Ein weiteres relevantes Thema ist die Versorgung in der Riedbahn. Vor allem die Ärztliche-Versorgung wird mehrmals angesprochen in unterschiedlichen Kontexten. Vor allem einen Termin bei Kinderärzt:innen und Hausärzt:innen sei als Riedbahner:in kaum möglich zu bekommen. Die Lebensmittelversorgung bereitet der Riedbahner:innen ebenfalls sorgen. Vor allem für ältere Menschen sei das selbstständige Einkaufen nicht mehr möglich, da es in der südlichen Riedbahn gar keine Möglichkeit gibt, Lebensmittel zu kaufen. Der Nächste Supermarkt ist zu weit weg. Hier spielt erneut das Thema „gezwungene Autonutzung“ eine Rolle; man muss als Riedbahner:in immer mit dem Auto einkaufen gehen. Das Thema Versorgung war in unterschiedlichen Settings relevant und wurde sowohl bei den Befragungen, Interviews und Stadtteilbegehungen als sorgenbereitend kategorisiert.
Die oben dargestellte Themen, sind aus der Sicht der GWA, die Themen, den der Riedbahner:innen am meisten sorgen bereiten bzw. bei den sie am größten Handlungsbedarf sehen.
Die Riedbahner:innen können zwar Probleme und Verbesserungspotentiale erkennen, aber sind selten bereit selber aktiv bei der Lösung der Probleme mitzuwirken. Gleichzeitig geben die Riedbahner:innen mehrmals an in der Riedbahn gerne zu leben und sich mit den Nachber:innen gut zu verstehen. Die meisten in der Riedbahn lebenden Personen fühlen sich in ihrem Stadtteil wohl.
DIe Analyse zeigt klar woran es mangelt in der Riedbahn, allerdings fehlt der Wille der Stadtverwaltung dagegen vorzugehen, im gegenteil, jedes Problem oder auch jede Sorge wird klein geredet, bzw. ignoriert.

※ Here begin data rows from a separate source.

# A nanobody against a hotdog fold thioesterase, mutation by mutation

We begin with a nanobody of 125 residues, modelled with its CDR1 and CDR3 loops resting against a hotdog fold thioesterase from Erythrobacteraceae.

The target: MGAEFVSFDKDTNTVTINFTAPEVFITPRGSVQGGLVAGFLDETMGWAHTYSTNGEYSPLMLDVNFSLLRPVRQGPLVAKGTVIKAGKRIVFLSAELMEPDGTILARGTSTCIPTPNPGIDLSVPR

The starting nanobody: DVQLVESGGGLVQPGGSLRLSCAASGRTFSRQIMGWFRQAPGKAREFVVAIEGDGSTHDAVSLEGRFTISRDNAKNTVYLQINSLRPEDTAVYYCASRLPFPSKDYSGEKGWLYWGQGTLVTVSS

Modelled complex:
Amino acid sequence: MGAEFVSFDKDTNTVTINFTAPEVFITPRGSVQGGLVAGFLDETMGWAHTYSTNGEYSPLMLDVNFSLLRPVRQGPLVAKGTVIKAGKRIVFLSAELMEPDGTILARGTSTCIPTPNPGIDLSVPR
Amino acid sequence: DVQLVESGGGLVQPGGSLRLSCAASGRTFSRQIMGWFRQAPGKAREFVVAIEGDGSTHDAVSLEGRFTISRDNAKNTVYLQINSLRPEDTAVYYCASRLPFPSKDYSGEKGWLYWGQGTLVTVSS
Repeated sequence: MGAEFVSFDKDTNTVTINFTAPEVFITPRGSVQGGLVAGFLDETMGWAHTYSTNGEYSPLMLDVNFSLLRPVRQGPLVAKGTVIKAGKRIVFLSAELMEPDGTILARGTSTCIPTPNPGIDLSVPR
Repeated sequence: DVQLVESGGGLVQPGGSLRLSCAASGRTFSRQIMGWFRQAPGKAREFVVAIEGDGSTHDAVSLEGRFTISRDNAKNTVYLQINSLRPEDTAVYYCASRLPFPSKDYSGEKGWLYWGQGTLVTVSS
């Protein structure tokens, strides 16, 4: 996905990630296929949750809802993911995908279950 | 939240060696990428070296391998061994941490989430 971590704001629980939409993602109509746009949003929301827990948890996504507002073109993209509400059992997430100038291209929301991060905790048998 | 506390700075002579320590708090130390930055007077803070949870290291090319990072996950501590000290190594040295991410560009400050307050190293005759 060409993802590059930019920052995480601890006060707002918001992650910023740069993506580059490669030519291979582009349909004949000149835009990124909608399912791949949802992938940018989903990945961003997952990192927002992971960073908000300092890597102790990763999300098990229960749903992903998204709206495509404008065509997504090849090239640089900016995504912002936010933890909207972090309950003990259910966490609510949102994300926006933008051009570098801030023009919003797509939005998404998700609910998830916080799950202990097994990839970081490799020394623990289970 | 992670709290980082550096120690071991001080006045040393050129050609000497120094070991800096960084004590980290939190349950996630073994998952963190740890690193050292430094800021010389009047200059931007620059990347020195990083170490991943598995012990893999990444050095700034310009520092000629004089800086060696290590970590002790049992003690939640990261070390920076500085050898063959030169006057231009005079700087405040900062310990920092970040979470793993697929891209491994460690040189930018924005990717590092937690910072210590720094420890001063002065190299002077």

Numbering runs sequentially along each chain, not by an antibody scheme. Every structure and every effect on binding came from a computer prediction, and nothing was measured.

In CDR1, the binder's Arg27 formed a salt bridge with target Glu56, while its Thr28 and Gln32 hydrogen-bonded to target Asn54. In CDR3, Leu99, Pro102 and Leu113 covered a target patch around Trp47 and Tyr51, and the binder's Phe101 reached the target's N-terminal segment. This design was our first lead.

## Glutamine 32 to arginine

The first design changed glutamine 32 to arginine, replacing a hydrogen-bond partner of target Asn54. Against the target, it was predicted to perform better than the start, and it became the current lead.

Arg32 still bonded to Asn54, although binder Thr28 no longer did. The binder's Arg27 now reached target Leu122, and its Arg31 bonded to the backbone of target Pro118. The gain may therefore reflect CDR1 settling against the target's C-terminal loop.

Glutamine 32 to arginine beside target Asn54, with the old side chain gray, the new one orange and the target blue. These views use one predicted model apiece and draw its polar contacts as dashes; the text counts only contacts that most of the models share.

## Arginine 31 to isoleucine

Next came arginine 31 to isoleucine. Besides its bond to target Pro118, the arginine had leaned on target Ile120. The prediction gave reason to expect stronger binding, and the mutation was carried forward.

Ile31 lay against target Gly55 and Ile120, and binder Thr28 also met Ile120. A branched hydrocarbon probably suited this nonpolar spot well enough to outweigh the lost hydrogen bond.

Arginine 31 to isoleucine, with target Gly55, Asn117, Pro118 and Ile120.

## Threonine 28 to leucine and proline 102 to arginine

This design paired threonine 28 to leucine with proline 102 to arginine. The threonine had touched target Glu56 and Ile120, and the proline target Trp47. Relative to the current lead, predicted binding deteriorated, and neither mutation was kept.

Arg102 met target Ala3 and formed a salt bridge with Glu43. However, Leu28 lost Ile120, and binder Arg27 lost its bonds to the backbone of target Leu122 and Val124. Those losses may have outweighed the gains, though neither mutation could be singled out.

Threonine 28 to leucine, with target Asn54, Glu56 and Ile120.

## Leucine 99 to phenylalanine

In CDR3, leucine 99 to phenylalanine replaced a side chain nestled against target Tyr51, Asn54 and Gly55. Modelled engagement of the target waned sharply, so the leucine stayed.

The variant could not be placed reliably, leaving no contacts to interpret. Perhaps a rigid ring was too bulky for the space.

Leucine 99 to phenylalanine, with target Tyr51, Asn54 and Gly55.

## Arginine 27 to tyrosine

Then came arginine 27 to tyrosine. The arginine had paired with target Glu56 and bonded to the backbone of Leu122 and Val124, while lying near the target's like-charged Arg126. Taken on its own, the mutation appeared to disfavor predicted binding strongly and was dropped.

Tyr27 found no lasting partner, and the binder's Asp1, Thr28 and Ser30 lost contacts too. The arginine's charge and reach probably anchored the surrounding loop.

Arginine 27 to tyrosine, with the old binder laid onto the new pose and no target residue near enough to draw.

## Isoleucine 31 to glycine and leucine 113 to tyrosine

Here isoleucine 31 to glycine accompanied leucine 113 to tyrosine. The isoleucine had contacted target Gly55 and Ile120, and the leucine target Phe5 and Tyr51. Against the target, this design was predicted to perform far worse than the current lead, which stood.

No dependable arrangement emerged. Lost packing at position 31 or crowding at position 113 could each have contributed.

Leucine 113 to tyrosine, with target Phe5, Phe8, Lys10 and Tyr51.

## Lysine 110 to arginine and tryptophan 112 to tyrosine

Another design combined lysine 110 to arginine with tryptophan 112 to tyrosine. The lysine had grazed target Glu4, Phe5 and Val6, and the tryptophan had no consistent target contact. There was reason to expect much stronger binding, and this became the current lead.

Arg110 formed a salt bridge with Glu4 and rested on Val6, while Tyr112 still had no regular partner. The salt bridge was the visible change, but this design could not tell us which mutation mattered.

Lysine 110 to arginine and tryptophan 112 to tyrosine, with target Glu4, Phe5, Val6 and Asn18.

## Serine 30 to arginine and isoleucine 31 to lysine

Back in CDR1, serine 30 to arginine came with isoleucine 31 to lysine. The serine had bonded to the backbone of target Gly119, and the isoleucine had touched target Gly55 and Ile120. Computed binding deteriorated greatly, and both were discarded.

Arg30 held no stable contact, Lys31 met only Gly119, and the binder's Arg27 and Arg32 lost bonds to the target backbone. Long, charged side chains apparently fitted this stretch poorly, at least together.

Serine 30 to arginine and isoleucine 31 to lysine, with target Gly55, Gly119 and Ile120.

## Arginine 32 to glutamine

Die Riedbahner sind, im Gegensatz zu der letzen Bemerkung im Artikel, gewillt aktiv bei Lösungen mit zu arbeiten, z.B. Gründung AK Busverkehr zur Schule, oder auch intensive Gespräche und Ideen bezügl. Einzelhandel [=Lebensmittelversorgung]. Diese Bemühungen wurden aber von der Stadtverwaltung ignoriert.